Your goal: In the records below, some lines contain the word "binding". Copy each of them.
Exercise data Block Start
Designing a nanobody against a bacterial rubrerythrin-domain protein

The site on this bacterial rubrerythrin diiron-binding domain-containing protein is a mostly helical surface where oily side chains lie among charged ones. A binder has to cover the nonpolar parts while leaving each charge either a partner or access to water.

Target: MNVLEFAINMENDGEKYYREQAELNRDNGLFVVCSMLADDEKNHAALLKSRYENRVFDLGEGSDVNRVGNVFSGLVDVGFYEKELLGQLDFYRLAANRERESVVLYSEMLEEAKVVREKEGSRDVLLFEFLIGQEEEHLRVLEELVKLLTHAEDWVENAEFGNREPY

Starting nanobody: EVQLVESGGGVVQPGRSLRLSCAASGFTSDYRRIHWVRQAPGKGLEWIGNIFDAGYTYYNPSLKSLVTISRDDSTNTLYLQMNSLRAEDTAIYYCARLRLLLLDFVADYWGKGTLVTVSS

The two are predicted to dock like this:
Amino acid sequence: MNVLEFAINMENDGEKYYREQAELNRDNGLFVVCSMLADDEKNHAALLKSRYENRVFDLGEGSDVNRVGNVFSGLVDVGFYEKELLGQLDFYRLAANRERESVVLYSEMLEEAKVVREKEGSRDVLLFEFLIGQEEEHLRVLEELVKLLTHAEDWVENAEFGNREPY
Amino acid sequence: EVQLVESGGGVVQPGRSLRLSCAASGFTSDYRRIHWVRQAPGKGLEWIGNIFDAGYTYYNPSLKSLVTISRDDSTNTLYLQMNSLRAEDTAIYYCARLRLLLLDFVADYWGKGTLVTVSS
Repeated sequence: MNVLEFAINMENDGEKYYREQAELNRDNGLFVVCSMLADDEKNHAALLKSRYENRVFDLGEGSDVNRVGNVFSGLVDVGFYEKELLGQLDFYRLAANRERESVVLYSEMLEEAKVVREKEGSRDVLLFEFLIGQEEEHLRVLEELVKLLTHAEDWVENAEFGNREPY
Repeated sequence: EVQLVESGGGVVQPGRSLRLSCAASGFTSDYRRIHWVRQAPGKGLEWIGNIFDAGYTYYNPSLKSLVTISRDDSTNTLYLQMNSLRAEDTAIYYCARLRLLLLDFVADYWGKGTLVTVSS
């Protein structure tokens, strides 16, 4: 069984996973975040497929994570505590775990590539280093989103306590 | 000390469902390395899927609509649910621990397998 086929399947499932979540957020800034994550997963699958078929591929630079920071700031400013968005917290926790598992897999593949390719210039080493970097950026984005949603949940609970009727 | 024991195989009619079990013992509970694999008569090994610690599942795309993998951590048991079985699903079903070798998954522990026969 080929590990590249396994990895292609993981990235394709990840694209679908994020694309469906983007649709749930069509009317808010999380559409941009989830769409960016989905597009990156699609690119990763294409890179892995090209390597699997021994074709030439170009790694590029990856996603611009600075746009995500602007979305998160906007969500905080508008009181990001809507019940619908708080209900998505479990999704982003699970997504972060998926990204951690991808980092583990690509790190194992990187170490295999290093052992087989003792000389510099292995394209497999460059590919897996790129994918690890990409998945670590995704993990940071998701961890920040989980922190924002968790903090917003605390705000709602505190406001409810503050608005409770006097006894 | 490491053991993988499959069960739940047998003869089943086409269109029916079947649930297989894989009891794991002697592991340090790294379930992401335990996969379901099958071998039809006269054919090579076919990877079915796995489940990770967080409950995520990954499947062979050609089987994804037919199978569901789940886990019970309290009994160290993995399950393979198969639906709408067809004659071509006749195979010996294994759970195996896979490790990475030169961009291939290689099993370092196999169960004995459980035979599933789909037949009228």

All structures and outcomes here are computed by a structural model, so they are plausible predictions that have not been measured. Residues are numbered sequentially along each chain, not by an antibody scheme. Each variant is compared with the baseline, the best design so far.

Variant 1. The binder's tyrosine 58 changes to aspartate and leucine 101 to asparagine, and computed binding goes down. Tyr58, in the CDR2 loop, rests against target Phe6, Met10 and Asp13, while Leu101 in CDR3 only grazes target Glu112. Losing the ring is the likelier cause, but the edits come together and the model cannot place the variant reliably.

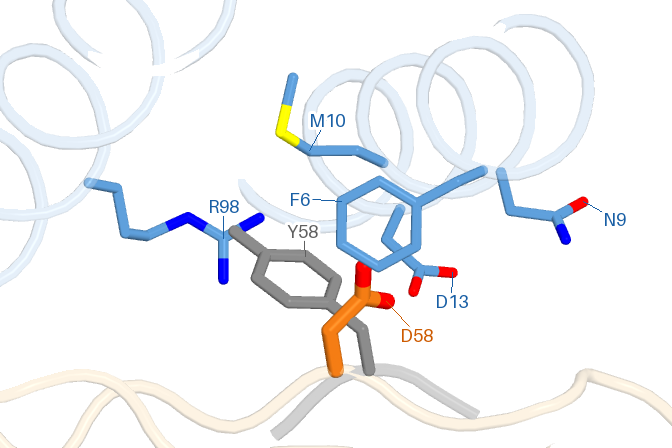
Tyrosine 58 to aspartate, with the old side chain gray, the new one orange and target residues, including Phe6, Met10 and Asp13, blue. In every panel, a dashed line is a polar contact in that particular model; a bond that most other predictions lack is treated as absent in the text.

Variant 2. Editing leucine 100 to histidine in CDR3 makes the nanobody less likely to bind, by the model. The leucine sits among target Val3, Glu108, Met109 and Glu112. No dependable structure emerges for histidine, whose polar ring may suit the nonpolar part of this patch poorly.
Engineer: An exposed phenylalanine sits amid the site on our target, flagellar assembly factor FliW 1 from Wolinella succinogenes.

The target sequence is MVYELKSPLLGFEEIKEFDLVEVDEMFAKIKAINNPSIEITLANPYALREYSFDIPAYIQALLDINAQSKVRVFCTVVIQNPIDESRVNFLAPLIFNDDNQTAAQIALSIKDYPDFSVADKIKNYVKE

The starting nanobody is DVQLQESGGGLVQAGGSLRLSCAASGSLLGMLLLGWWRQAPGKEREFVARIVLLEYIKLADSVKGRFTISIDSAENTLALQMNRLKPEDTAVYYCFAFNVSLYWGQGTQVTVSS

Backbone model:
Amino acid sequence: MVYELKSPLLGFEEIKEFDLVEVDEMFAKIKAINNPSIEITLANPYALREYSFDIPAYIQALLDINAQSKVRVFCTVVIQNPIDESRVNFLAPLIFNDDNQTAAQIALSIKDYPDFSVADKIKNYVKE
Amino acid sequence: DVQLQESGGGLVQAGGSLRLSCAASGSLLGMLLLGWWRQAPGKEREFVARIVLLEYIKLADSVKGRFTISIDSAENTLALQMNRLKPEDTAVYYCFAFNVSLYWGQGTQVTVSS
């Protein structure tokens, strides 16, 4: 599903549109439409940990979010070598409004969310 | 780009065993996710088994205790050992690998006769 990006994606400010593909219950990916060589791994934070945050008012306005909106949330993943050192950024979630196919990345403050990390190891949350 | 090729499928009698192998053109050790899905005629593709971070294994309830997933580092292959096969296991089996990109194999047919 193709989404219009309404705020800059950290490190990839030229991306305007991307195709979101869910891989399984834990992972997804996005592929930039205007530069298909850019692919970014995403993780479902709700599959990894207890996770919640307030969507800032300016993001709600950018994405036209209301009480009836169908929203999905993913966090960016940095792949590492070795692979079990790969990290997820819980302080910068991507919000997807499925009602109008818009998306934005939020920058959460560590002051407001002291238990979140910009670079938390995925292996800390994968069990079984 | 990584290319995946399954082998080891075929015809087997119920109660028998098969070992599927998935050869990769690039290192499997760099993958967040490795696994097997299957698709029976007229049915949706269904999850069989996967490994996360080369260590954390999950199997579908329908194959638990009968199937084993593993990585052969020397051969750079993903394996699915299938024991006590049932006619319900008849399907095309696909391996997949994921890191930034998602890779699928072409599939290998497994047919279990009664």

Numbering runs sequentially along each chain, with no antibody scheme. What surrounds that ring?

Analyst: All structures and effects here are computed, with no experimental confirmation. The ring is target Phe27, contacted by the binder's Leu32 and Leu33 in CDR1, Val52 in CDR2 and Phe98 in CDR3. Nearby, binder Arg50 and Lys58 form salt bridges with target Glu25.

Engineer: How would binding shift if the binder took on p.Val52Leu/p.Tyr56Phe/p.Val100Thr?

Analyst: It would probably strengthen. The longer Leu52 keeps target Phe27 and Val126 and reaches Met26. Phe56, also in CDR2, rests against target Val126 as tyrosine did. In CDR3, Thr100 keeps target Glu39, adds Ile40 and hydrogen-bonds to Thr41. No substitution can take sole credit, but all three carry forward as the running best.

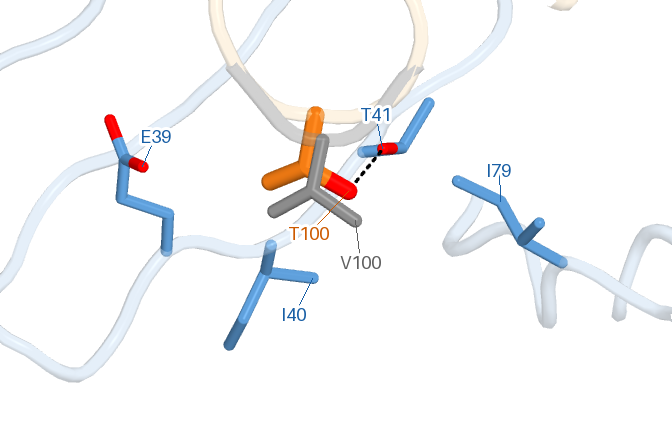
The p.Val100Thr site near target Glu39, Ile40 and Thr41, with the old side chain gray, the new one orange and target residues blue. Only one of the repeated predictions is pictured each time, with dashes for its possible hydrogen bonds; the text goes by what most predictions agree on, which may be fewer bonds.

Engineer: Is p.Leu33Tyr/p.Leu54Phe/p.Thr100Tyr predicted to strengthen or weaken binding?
Exercise data Block End
Reply:
The site on this bacterial rubrerythrin diiron-binding domain-containing protein is a mostly helical surface where oily side chains lie among charged ones. A binder has to cover the nonpolar parts while leaving each charge either a partner or access to water.
Variant 1. The binder's tyrosine 58 changes to aspartate and leucine 101 to asparagine, and computed binding goes down. Tyr58, in the CDR2 loop, rests against target Phe6, Met10 and Asp13, while Leu101 in CDR3 only grazes target Glu112. Losing the ring is the likelier cause, but the edits come together and the model cannot place the variant reliably.
Engineer: How would binding shift if the binder took on p.Val52Leu/p.Tyr56Phe/p.Val100Thr?
Engineer: Is p.Leu33Tyr/p.Leu54Phe/p.Thr100Tyr predicted to strengthen or weaken binding?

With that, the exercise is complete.